Das ist wie bei der Maut, da wurde heute auch bekannt, dass auch Deutsche in Zukunft diese neue Steuer bezahlen müssen, und zwar von dem Moment an, wo sie zum ersten Mal erhöht wird.
Auf den Punkt brachte es Dieter Schürmann in einem Fachvortrag über Predictive Policing. Der Mann ist Landeskriminaldirektor beim Ministerium für Inneres und Kommunales des Landes Nordrhein-Westfalen.
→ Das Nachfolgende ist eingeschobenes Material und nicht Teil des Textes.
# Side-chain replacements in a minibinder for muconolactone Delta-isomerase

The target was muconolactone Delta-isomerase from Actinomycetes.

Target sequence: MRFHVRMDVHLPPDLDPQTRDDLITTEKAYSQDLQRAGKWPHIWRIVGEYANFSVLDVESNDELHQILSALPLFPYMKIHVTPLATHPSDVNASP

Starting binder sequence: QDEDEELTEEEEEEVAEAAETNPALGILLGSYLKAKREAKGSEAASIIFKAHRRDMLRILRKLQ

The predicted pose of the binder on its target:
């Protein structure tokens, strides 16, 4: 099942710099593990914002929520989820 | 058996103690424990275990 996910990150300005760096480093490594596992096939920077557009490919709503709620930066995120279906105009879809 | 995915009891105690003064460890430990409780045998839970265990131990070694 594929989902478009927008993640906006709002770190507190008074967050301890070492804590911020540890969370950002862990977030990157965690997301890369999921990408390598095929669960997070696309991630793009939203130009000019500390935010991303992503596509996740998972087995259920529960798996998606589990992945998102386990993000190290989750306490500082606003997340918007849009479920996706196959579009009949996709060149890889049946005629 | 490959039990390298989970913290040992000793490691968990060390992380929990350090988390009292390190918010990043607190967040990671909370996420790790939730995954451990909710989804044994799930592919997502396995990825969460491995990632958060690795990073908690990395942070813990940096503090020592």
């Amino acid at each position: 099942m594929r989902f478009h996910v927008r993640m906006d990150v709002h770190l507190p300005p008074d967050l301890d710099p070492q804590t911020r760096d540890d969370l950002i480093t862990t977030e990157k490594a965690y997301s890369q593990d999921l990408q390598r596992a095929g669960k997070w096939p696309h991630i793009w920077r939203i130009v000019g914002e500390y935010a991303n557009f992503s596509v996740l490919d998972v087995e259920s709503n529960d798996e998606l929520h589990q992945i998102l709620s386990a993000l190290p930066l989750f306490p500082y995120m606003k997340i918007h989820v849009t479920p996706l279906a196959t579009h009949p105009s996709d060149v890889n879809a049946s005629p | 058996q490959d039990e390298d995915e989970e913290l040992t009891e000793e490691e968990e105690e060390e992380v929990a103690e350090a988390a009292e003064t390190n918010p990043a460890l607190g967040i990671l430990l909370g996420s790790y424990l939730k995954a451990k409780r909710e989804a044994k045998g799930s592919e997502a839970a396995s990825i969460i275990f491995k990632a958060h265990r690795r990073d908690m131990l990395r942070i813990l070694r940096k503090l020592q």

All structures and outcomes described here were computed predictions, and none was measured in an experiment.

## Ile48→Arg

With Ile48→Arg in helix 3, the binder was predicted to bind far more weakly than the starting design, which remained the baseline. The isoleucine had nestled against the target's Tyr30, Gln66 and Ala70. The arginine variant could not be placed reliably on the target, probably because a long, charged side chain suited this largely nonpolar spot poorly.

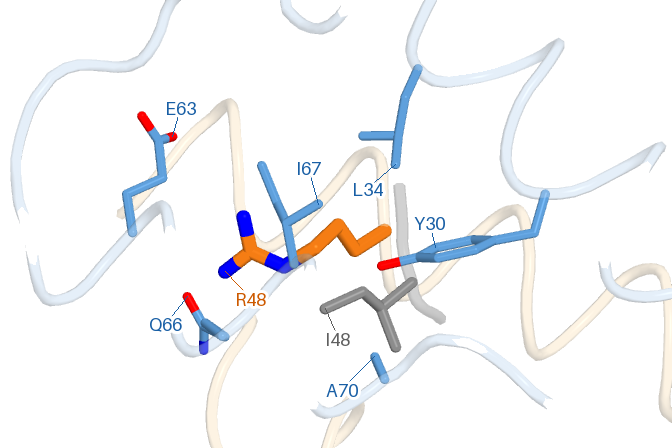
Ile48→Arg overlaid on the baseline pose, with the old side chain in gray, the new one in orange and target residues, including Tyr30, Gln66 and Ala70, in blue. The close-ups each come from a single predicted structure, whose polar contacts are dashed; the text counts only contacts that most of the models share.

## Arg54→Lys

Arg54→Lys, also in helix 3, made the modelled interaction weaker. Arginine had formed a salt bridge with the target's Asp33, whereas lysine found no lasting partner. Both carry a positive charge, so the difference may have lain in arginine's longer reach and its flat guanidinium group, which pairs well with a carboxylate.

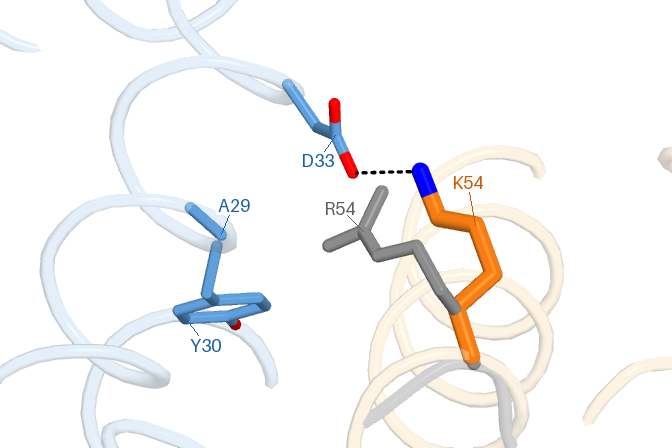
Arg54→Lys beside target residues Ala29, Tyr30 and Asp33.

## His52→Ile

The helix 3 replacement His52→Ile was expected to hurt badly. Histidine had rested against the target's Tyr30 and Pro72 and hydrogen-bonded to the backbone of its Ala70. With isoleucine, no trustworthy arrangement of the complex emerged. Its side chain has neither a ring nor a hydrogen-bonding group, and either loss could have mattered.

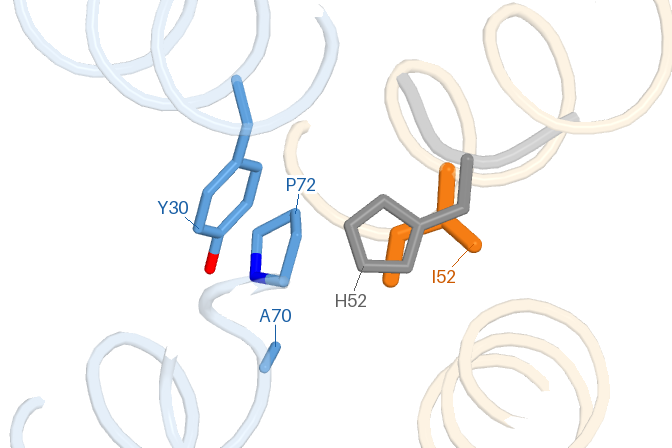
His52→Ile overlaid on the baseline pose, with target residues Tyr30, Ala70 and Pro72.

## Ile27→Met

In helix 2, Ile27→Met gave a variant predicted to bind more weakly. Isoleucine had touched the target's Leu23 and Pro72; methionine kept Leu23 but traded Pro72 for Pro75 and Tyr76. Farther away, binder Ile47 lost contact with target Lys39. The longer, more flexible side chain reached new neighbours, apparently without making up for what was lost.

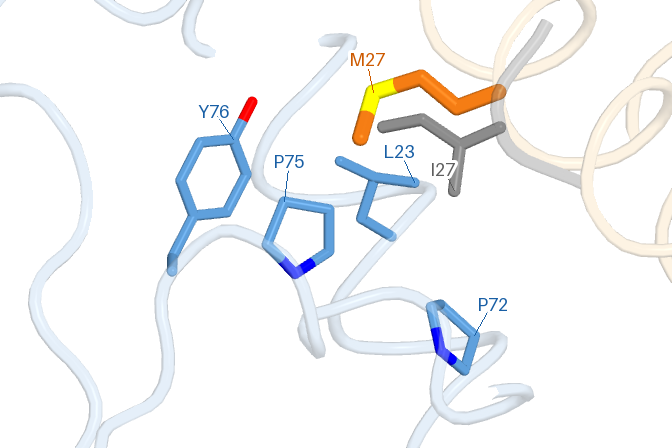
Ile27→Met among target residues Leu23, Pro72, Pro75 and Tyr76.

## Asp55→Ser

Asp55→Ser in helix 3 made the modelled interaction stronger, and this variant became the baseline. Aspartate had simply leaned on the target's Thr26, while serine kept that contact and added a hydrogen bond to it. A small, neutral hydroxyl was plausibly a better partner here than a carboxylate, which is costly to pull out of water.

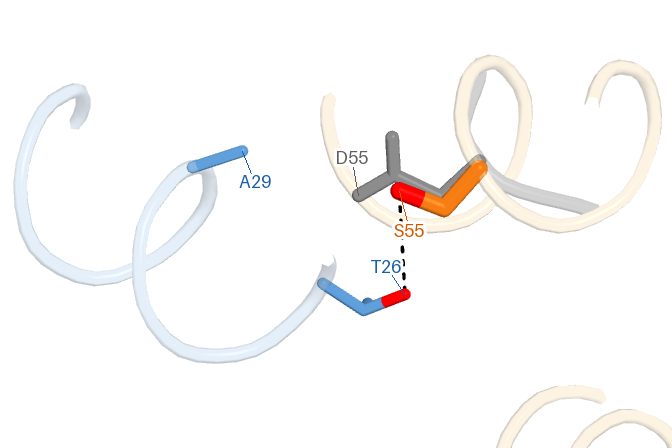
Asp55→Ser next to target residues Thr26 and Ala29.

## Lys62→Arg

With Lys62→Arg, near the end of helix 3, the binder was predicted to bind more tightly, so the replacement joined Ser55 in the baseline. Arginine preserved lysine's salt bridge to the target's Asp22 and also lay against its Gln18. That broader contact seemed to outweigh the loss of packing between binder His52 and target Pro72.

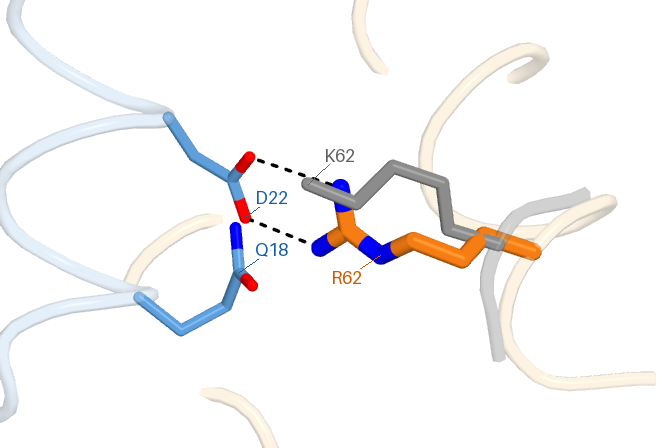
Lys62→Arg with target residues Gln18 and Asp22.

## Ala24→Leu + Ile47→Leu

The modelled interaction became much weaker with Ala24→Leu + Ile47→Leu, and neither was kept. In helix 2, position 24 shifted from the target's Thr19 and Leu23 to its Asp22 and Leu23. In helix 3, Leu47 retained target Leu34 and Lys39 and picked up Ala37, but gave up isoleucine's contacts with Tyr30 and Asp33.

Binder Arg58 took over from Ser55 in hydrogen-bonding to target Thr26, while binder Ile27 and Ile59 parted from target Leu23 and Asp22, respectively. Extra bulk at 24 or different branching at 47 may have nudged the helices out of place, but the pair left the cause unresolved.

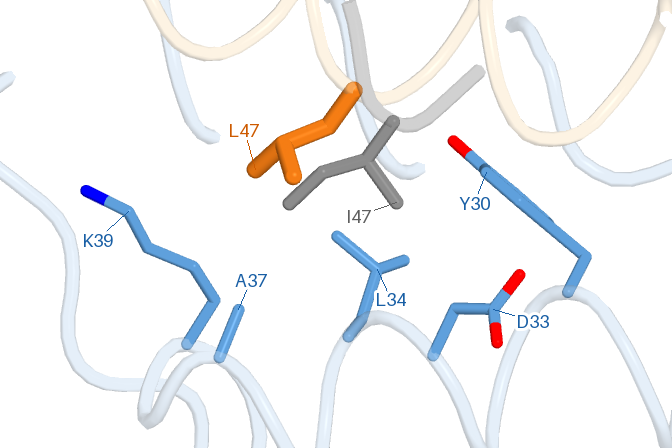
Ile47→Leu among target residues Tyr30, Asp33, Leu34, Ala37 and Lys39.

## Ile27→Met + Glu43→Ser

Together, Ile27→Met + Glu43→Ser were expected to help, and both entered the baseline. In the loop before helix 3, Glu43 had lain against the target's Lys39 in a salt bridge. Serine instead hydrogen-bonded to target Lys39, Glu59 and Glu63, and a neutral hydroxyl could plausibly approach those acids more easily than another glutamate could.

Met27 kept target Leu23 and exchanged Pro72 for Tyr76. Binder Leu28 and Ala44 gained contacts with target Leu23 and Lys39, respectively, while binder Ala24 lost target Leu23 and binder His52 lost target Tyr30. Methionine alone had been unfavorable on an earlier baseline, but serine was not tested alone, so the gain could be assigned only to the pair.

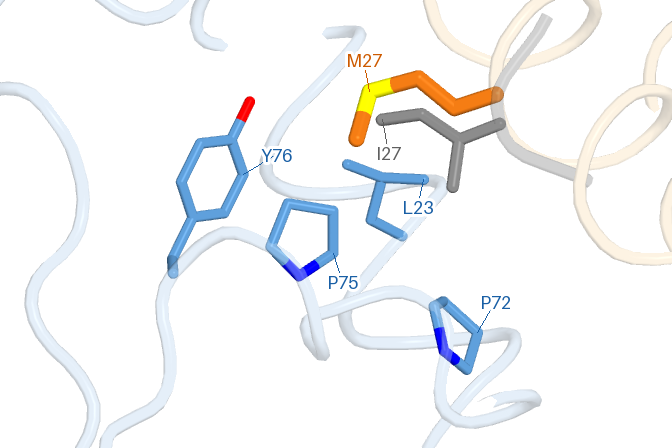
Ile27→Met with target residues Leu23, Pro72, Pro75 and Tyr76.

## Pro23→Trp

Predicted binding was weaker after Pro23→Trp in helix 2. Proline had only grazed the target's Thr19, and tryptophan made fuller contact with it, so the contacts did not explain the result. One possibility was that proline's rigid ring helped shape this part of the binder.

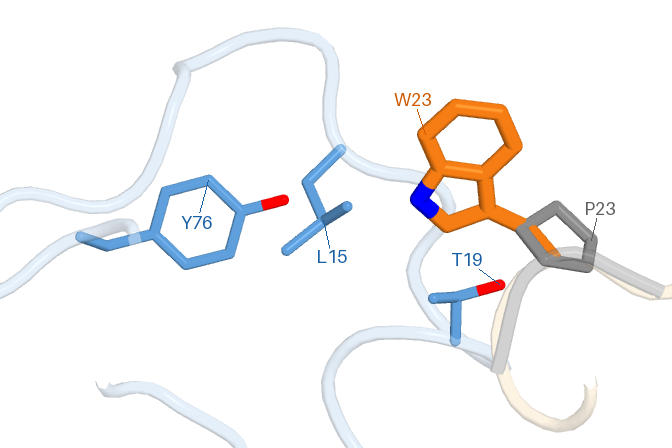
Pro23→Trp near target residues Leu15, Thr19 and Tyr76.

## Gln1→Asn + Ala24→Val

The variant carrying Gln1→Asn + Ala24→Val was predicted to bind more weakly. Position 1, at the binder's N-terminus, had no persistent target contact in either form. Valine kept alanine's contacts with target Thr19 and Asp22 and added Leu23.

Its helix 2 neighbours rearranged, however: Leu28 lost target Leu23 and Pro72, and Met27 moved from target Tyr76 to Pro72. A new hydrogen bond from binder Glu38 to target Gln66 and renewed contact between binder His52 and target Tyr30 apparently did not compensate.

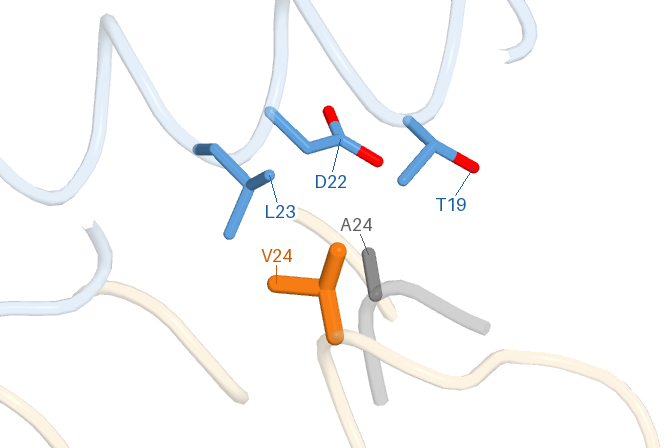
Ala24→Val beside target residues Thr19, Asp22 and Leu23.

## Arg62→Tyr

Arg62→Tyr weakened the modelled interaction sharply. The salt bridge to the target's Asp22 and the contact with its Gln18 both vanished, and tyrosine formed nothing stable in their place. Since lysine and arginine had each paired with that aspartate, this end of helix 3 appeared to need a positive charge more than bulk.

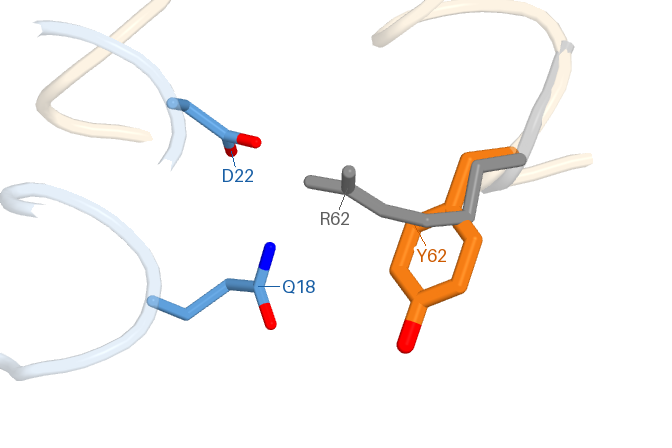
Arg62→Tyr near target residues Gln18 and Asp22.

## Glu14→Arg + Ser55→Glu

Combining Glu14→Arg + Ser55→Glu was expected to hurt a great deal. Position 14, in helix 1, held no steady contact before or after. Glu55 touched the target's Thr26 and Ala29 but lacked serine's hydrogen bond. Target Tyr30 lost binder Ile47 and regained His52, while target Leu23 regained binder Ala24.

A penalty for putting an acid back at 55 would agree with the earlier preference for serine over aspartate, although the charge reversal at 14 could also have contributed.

Im Behördenspiegel berichtete er von einem geplanten Pilotprojekt der Polizei in NRW:
“Stellen wir in einem Ort das gleichzeitige Aufkommen ausländischer Transportfahrzeuge und die Verwendung ebenso ausländischer Telefonkarten fest, und das in regionalen Bereichen, die sich für mobile Einbruchstäter aufgrund ihrer Lage, etwa in Grenznähe oder Nähe der Autobahn, besonders eignen, sollte man aufmerksam werden”, erläuterte Schürmann.
Deutsche Polizei lernt den Datenmissbrauch bei NSA und GCHQ
Von wem haben die inzwischen schon drei Bundesländer es gelernt? Natürlich von den Briten und den Amis, die solche Software unter anderem für Voraussagen bezüglich der möglichen Rückfälligkeit von Straftätern einsetzen. Und selbstverständlich werden dabei nicht anonymisierte Personendaten eingesetzt – anders funktioniert das ja auch nicht.